[PATCH v4 12/13] ARM: KVM: vgic: reduce the number of vcpu kick

Russell King - ARM Linux linux at arm.linux.org.uk
Wed Dec 5 05:58:22 EST 2012


On Wed, Dec 05, 2012 at 10:43:58AM +0000, Will Deacon wrote:
> On Sat, Nov 10, 2012 at 03:45:39PM +0000, Christoffer Dall wrote:
> > From: Marc Zyngier <marc.zyngier at arm.com>
> > 
> > If we have level interrupts already programmed to fire on a vcpu,
> > there is no reason to kick it after injecting a new interrupt,
> > as we're guaranteed that we'll exit when the level interrupt will
> > be EOId (VGIC_LR_EOI is set).
> > 
> > The exit will force a reload of the VGIC, injecting the new interrupts.
> > 
> > Signed-off-by: Marc Zyngier <marc.zyngier at arm.com>
> > Signed-off-by: Christoffer Dall <c.dall at virtualopensystems.com>
> > ---
> >  arch/arm/include/asm/kvm_vgic.h |   10 ++++++++++
> >  arch/arm/kvm/arm.c              |   10 +++++++++-
> >  arch/arm/kvm/vgic.c             |   10 ++++++++--
> >  3 files changed, 27 insertions(+), 3 deletions(-)
> > 
> > diff --git a/arch/arm/include/asm/kvm_vgic.h b/arch/arm/include/asm/kvm_vgic.h
> > index a8e7a93..7d2662c 100644
> > --- a/arch/arm/include/asm/kvm_vgic.h
> > +++ b/arch/arm/include/asm/kvm_vgic.h
> > @@ -215,6 +215,9 @@ struct vgic_cpu {
> >  	u32		vgic_elrsr[2];	/* Saved only */
> >  	u32		vgic_apr;
> >  	u32		vgic_lr[64];	/* A15 has only 4... */
> > +
> > +	/* Number of level-triggered interrupt in progress */
> > +	atomic_t	irq_active_count;
> >  #endif
> >  };
> >  
> > @@ -254,6 +257,8 @@ bool vgic_handle_mmio(struct kvm_vcpu *vcpu, struct kvm_run *run,
> >  
> >  #define irqchip_in_kernel(k)	(!!((k)->arch.vgic.vctrl_base))
> >  #define vgic_initialized(k)	((k)->arch.vgic.ready)
> > +#define vgic_active_irq(v)	(atomic_read(&(v)->arch.vgic_cpu.irq_active_count) == 0)
> 
> When is the atomic_t initialised to zero? I can only see increments.
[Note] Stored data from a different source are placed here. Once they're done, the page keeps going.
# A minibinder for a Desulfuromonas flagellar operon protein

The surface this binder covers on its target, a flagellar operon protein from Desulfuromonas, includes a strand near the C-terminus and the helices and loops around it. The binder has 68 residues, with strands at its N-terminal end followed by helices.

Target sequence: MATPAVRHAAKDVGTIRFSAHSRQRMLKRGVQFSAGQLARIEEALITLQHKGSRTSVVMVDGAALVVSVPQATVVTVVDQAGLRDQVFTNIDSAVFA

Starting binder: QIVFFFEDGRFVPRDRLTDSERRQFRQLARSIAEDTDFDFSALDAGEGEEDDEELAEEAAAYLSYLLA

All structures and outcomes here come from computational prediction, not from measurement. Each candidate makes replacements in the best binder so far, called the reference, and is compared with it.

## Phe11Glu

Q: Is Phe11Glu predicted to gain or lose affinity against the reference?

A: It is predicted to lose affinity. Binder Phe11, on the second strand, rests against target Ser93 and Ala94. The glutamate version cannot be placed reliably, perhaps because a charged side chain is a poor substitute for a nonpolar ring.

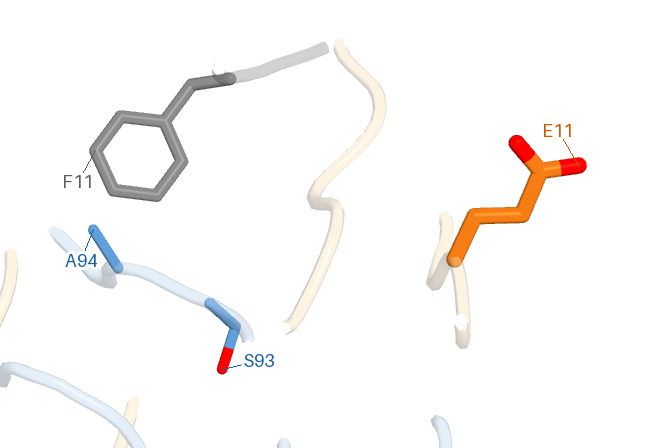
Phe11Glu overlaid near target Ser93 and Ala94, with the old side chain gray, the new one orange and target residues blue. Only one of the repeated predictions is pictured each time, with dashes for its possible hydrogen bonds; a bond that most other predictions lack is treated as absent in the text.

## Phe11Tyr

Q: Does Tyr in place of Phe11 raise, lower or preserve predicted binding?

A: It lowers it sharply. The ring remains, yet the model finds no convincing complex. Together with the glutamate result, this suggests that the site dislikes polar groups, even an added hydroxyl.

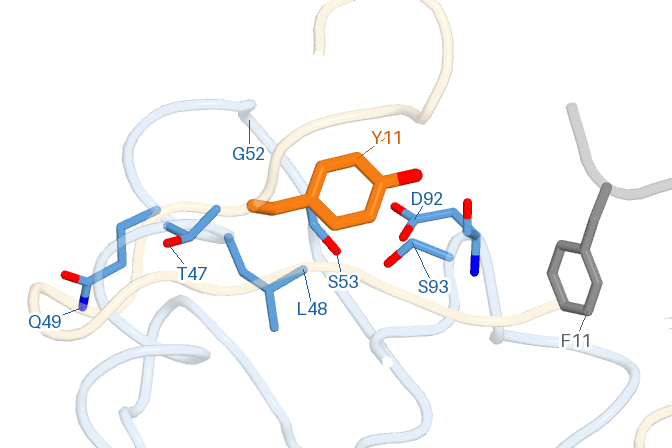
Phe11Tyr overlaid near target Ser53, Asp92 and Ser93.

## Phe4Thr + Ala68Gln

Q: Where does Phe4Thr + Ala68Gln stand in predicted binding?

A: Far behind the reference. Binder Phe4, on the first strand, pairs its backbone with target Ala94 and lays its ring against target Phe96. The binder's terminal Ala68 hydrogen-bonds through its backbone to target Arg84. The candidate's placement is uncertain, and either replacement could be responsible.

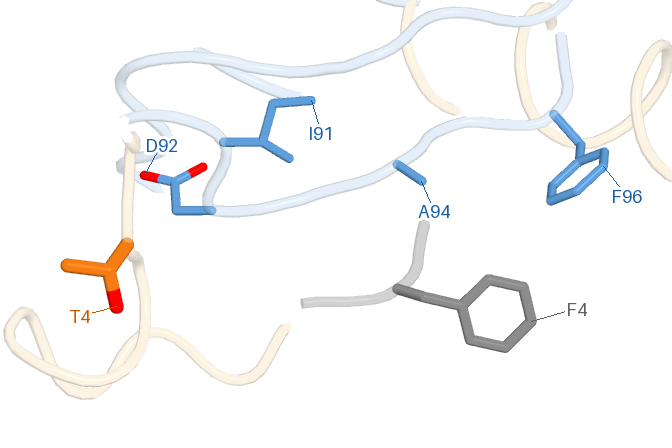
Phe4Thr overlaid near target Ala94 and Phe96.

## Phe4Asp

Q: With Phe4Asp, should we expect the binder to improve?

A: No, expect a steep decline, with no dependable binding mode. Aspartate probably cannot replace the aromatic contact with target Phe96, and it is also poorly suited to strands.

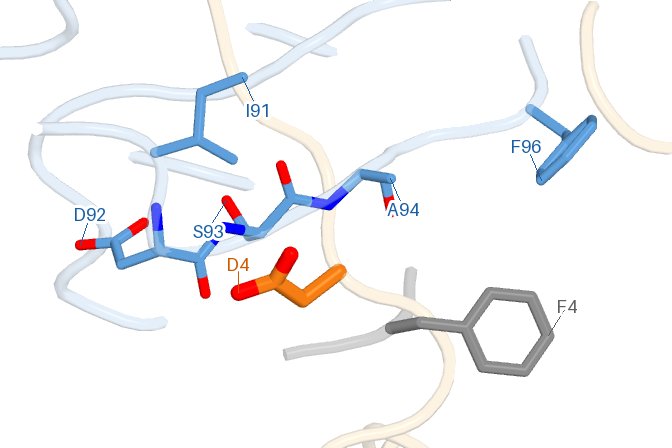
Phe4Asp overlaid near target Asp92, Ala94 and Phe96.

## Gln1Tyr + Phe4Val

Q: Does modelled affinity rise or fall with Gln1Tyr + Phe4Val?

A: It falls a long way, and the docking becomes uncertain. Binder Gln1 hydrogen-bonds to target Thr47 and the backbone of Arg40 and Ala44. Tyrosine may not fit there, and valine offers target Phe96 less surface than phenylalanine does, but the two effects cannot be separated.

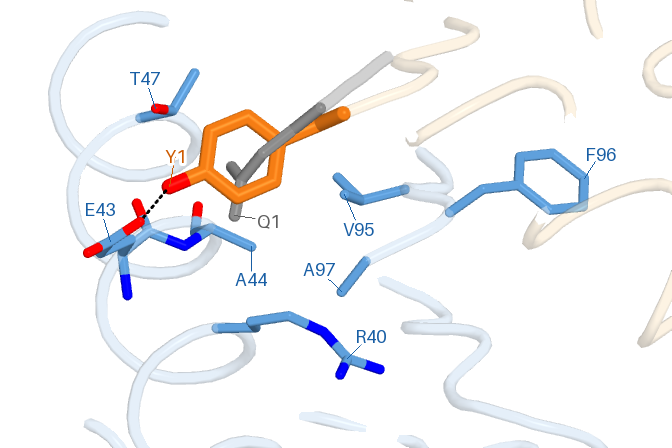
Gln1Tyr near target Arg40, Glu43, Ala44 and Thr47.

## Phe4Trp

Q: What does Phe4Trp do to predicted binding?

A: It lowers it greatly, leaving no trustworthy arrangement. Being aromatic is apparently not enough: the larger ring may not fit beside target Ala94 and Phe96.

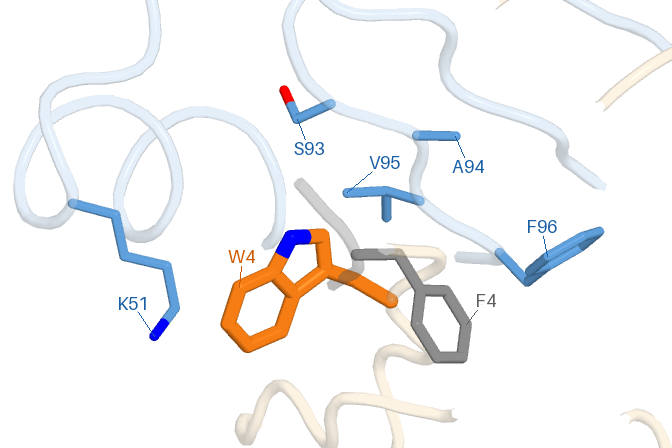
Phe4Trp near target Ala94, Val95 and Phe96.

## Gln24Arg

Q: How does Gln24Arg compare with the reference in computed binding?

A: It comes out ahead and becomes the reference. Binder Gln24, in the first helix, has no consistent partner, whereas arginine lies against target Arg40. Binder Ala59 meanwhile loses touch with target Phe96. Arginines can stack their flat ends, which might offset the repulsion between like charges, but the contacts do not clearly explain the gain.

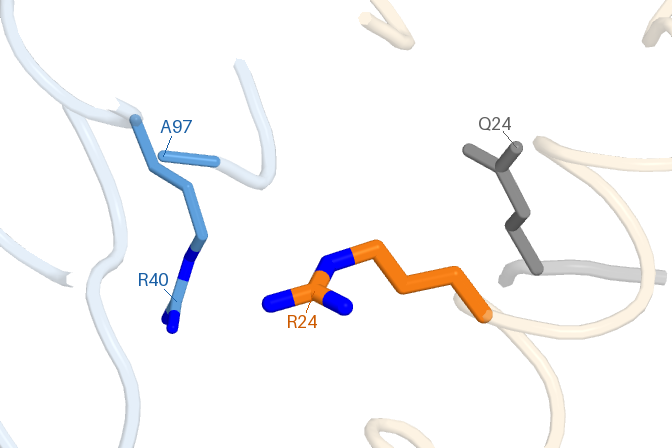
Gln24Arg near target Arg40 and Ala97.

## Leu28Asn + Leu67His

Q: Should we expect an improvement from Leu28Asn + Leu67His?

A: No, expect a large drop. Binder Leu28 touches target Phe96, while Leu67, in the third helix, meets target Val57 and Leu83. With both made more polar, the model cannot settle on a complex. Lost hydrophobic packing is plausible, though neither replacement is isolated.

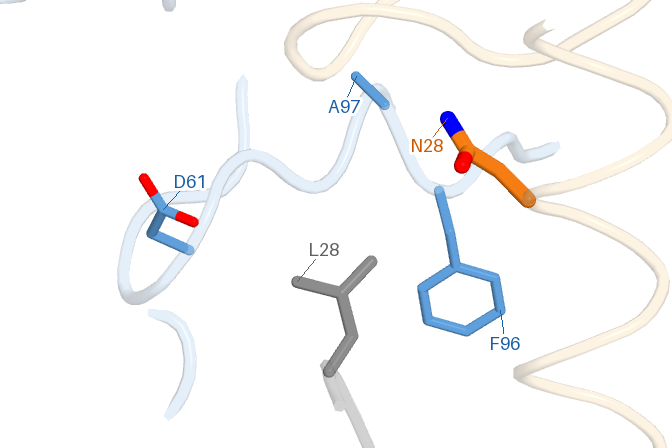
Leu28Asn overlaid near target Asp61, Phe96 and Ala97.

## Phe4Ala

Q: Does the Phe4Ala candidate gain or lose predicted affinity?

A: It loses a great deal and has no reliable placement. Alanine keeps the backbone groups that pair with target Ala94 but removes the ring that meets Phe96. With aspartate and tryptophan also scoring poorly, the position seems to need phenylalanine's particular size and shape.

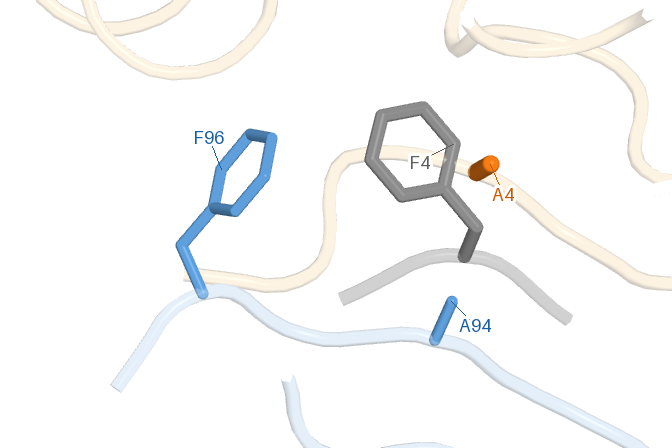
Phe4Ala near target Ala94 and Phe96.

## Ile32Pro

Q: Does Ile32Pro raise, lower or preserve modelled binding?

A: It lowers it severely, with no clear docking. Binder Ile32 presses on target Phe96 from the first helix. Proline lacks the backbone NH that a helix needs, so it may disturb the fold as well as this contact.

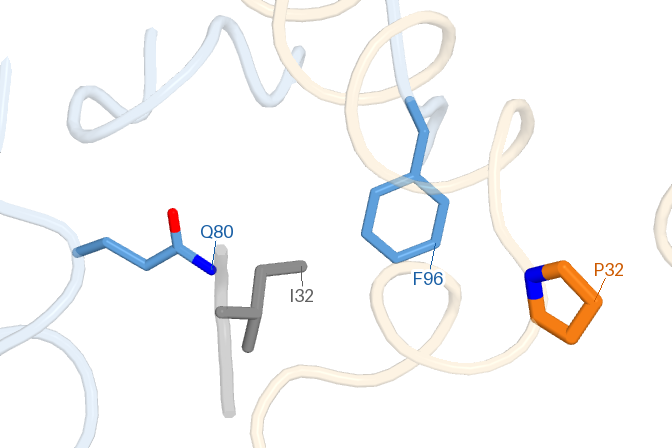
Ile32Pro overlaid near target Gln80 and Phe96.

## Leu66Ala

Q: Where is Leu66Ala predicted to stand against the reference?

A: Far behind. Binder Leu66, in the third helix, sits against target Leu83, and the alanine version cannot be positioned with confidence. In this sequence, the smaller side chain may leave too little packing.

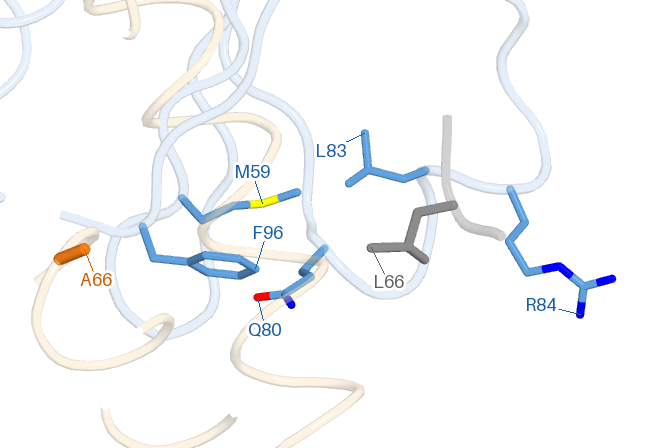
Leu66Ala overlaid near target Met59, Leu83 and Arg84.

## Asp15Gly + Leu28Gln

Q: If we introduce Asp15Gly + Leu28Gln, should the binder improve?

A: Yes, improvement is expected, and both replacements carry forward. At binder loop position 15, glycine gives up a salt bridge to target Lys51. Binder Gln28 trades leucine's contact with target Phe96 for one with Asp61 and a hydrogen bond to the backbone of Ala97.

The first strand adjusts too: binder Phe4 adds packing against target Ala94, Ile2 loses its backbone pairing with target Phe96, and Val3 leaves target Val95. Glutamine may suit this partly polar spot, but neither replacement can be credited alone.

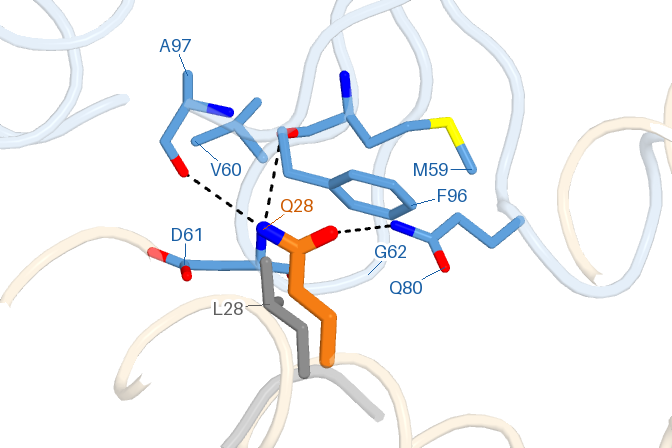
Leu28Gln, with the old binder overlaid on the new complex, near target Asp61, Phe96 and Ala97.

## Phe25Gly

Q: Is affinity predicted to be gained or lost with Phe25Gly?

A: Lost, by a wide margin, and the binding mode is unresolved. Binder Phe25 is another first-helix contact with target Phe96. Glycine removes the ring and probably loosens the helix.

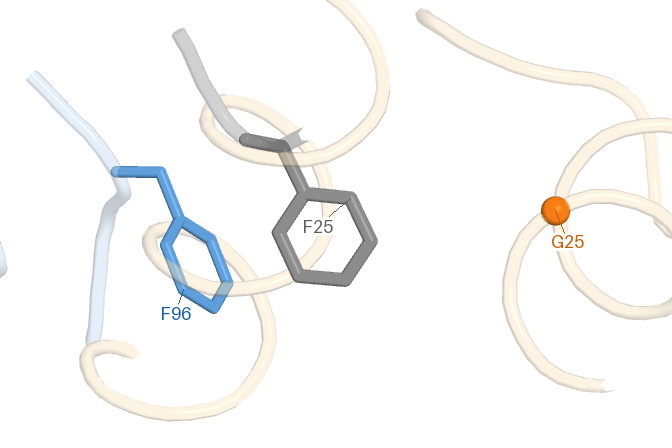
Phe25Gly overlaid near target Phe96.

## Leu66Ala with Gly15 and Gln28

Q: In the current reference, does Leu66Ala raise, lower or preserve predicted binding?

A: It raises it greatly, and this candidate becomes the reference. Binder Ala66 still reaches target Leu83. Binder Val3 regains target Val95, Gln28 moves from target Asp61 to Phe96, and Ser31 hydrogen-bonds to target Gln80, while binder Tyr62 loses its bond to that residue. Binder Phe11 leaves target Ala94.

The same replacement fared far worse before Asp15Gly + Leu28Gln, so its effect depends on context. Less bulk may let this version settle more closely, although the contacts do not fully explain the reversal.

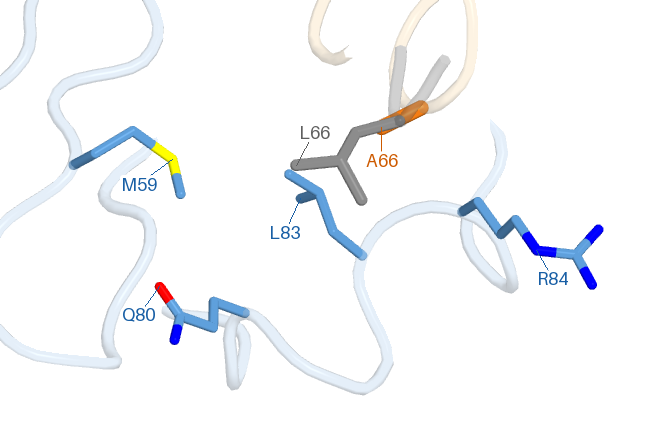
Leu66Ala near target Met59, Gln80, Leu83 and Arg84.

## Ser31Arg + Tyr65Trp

I'd question whether an atomic type is correct for this; the only
protection that it's offering is to ensure that the atomic increment
and decrement occur atomically - there's nothing else that they're doing
in this code.

If those atomic increments and decrements are occuring beneath a common
lock, then using atomic types is just mere code obfuscation.

For example, I'd like to question the correctness of this:

+               if (vgic_active_irq(vcpu) &&
+                   cmpxchg(&vcpu->mode, EXITING_GUEST_MODE, IN_GUEST_MODE) == EXITING_GUEST_MODE)

What if vgic_active_irq() reads the atomic type, immediately after it gets
decremented to zero before the cmpxchg() is executed?  Would that be a
problem?

If yes, yet again this illustrates why the use of atomic types leads people
down the path of believing that their code somehow becomes magically safe
through the use of this smoke-screen.  IMHO, every use of atomic_t must be
questioned and carefully analysed before it gets into the kernel - many
are buggy through assumptions that atomic_t buys you something magic.